## [EXERCISE GOAL]
Find the line below with "Phe28Gln, in a" and the line with "Pro34Glu, with the". Output them and the lines between, exactly, but not the pictures.

## [PROVIDED RECORDS]
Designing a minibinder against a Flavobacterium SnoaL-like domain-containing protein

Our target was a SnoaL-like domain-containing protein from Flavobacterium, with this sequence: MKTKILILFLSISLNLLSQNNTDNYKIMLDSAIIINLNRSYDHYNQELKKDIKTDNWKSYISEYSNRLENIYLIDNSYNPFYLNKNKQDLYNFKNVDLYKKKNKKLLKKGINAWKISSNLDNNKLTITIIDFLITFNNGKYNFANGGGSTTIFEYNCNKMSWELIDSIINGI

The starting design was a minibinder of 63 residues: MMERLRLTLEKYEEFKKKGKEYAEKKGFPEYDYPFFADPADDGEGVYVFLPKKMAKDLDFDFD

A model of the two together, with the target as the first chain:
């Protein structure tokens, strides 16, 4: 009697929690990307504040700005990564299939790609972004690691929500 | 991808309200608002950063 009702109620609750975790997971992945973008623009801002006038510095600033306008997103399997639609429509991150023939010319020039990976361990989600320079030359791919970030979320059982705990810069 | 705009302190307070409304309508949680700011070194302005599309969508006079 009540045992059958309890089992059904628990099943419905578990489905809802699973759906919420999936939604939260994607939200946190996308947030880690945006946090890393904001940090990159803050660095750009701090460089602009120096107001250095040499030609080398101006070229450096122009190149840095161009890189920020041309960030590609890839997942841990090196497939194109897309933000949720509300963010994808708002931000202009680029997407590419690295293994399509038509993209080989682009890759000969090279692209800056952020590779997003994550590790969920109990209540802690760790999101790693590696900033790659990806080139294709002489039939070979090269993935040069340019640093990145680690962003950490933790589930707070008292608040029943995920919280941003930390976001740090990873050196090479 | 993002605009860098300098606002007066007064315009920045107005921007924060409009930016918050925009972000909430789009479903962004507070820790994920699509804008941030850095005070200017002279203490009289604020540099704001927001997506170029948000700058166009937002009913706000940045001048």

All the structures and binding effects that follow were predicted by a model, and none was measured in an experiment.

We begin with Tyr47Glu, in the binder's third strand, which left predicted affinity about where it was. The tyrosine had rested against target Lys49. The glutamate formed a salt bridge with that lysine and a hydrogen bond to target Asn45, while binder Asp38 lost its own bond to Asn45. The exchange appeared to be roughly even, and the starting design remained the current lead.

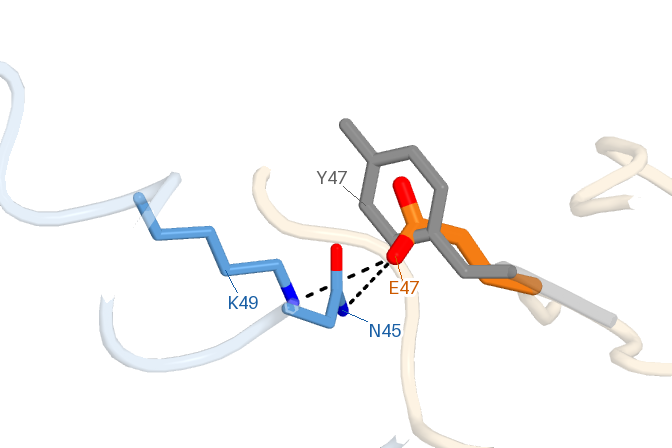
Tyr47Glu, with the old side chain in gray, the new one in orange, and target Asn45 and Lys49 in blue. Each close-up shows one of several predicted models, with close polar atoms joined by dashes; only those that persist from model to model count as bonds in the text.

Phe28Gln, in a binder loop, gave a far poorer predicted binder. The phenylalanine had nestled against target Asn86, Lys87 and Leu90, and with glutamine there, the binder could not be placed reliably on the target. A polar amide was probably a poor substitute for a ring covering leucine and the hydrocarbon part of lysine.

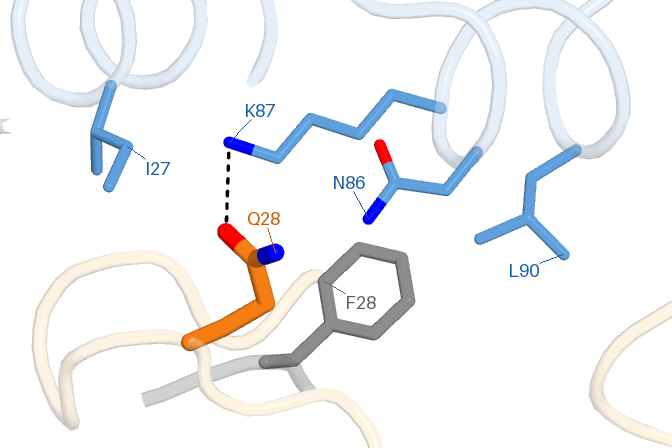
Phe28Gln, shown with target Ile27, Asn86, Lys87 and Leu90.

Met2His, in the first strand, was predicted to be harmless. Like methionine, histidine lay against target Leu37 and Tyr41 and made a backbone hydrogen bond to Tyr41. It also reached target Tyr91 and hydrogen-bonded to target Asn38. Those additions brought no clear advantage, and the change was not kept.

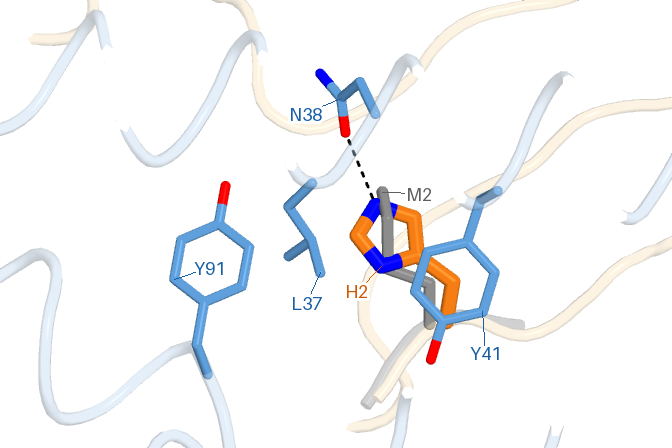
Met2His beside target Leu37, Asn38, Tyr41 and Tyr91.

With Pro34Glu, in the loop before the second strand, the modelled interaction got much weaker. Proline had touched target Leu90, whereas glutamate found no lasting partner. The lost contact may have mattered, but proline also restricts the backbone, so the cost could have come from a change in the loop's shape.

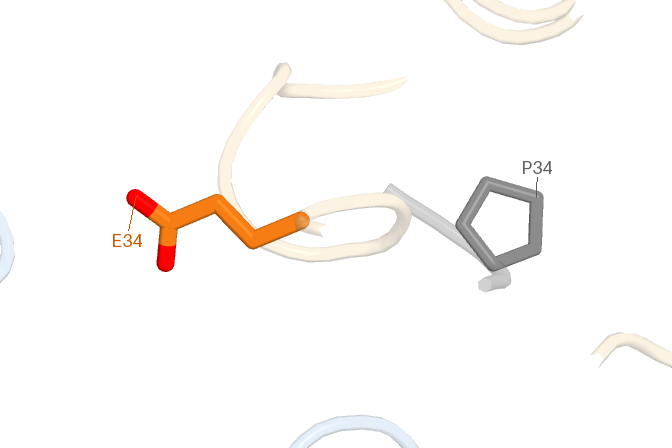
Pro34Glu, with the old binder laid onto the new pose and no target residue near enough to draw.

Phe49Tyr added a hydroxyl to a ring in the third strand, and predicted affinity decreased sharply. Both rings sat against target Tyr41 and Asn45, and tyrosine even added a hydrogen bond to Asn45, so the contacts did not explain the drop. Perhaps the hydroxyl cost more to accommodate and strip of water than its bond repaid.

## [COMPLETED EXERCISE]
Phe28Gln, in a binder loop, gave a far poorer predicted binder. The phenylalanine had nestled against target Asn86, Lys87 and Leu90, and with glutamine there, the binder could not be placed reliably on the target. A polar amide was probably a poor substitute for a ring covering leucine and the hydrocarbon part of lysine.

Phe28Gln, shown with target Ile27, Asn86, Lys87 and Leu90.

Met2His, in the first strand, was predicted to be harmless. Like methionine, histidine lay against target Leu37 and Tyr41 and made a backbone hydrogen bond to Tyr41. It also reached target Tyr91 and hydrogen-bonded to target Asn38. Those additions brought no clear advantage, and the change was not kept.

Met2His beside target Leu37, Asn38, Tyr41 and Tyr91.

With Pro34Glu, in the loop before the second strand, the modelled interaction got much weaker. Proline had touched target Leu90, whereas glutamate found no lasting partner. The lost contact may have mattered, but proline also restricts the backbone, so the cost could have come from a change in the loop's shape.

Pro34Glu, with the old binder laid onto the new pose and no target residue near enough to draw.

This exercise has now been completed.